Series C company Altana developed a enterprise platform helps company manage global supply chain all the way to upstream raw materials as well as customer network. The system also uses AI to provide insights and recommend actions. They are collaborating with Maersk to use AI to monitor large cargo ships, predicting mechanical failures before they reach open waters, reducing fuel consumption and engine failures.
Instead of fixing things when they break, AI enables proactive maintenance, keeping factories, airplanes, and even power plants running smoothly—saving time, money, and resources.

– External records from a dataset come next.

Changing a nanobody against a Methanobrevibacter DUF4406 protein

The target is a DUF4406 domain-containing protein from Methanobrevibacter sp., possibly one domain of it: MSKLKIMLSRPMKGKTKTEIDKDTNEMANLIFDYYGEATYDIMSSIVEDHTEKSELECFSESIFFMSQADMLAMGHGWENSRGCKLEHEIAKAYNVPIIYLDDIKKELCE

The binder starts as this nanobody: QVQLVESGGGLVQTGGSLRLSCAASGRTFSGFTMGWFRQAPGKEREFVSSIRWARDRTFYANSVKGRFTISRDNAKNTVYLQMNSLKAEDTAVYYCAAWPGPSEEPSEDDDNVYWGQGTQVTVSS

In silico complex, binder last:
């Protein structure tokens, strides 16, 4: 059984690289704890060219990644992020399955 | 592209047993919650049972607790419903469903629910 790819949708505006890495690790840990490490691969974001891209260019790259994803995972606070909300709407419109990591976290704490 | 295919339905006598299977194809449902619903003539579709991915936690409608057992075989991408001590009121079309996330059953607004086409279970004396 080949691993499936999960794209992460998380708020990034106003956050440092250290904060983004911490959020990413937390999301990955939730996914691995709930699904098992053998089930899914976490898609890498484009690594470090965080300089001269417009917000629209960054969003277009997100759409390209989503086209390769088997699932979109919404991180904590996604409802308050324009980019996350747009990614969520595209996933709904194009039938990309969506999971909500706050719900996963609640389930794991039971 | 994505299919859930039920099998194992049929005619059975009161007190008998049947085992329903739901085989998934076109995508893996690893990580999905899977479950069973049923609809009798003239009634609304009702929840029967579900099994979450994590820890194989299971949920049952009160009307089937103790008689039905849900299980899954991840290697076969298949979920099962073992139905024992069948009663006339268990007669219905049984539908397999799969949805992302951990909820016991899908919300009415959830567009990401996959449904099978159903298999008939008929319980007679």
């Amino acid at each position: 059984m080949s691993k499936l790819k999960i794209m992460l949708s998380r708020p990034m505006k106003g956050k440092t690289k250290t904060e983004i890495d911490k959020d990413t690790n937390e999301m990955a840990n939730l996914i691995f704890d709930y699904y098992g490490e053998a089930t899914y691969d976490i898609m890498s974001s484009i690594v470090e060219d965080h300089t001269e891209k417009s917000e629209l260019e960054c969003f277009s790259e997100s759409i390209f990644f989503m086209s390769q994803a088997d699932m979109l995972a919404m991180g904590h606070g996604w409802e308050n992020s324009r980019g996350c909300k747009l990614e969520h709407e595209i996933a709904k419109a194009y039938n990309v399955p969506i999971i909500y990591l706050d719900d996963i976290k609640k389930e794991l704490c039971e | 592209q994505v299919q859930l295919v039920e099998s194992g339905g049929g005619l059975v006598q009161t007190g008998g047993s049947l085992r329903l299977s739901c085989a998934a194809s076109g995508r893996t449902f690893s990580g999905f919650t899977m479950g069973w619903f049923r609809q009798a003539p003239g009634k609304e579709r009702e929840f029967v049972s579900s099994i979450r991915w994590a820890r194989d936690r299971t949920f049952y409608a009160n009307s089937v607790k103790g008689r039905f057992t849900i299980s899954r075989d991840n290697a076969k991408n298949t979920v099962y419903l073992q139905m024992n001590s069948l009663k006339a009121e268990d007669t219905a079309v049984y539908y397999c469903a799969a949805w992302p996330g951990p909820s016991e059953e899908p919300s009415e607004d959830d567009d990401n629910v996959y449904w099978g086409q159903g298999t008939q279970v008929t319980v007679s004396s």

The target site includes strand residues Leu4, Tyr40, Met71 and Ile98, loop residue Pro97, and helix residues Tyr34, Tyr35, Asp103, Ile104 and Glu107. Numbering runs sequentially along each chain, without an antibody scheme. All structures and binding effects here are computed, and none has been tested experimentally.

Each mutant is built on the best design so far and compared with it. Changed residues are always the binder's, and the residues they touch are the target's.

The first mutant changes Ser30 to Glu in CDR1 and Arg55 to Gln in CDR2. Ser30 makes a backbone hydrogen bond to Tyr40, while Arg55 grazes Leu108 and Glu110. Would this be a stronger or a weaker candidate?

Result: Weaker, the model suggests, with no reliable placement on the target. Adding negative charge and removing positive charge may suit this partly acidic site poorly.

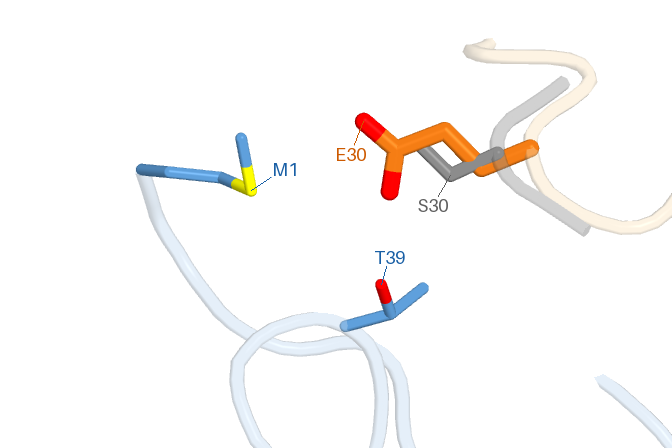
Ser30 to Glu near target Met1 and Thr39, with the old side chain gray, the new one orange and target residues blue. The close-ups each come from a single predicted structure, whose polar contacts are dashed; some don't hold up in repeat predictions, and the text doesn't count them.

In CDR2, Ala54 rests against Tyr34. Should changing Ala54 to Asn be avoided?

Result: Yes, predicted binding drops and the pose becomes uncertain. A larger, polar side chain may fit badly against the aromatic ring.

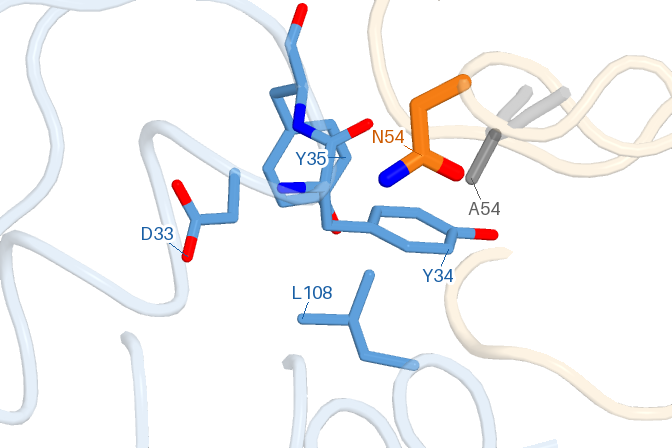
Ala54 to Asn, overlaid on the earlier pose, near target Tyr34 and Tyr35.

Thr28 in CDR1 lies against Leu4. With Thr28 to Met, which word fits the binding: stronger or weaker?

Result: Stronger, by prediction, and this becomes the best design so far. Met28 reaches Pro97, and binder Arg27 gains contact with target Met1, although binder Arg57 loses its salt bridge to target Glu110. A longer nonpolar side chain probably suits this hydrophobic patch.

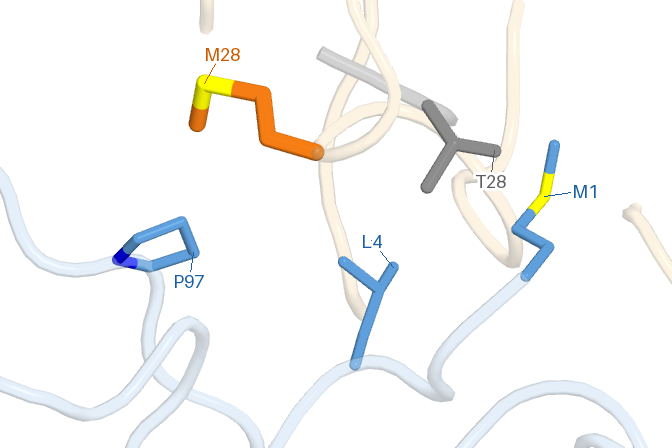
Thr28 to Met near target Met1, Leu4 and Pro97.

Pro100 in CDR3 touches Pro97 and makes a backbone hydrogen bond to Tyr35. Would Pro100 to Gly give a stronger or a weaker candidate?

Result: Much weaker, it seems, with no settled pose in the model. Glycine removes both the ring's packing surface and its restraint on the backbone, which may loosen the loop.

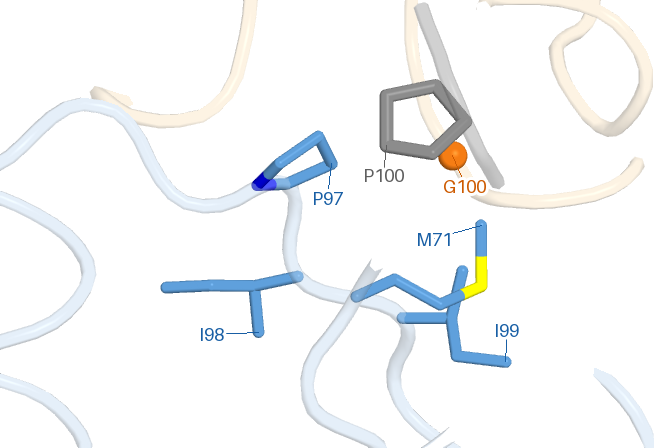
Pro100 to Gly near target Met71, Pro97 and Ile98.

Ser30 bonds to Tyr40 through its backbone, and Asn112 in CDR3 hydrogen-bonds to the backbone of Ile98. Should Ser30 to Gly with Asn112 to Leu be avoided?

Final Thoughts: AI is Reshaping Engineering
Across engineering product lifecycles, AI is revolutionizing workflows by providing more efficient design and simulation to increase the test success rate, improving testing and quality assurance for safer and faster product to market, predictive operation and maintenance in further reducing cost, and there are more use cases!
Will AI replace engineering jobs? No. Just like GenAI serves as a personal assistant in daily tasks, AI can handle repetitive, time-consuming tasks, but it doesn’t have the creativity, domain expertise, or intuition that human engineers bring to product innovation. While AI can suggest better designs and automate simulations, it’s always a human who makes the final decision. Engineers will still drive innovation, but now with AI-powered tools to make their work faster, smarter, and more efficient.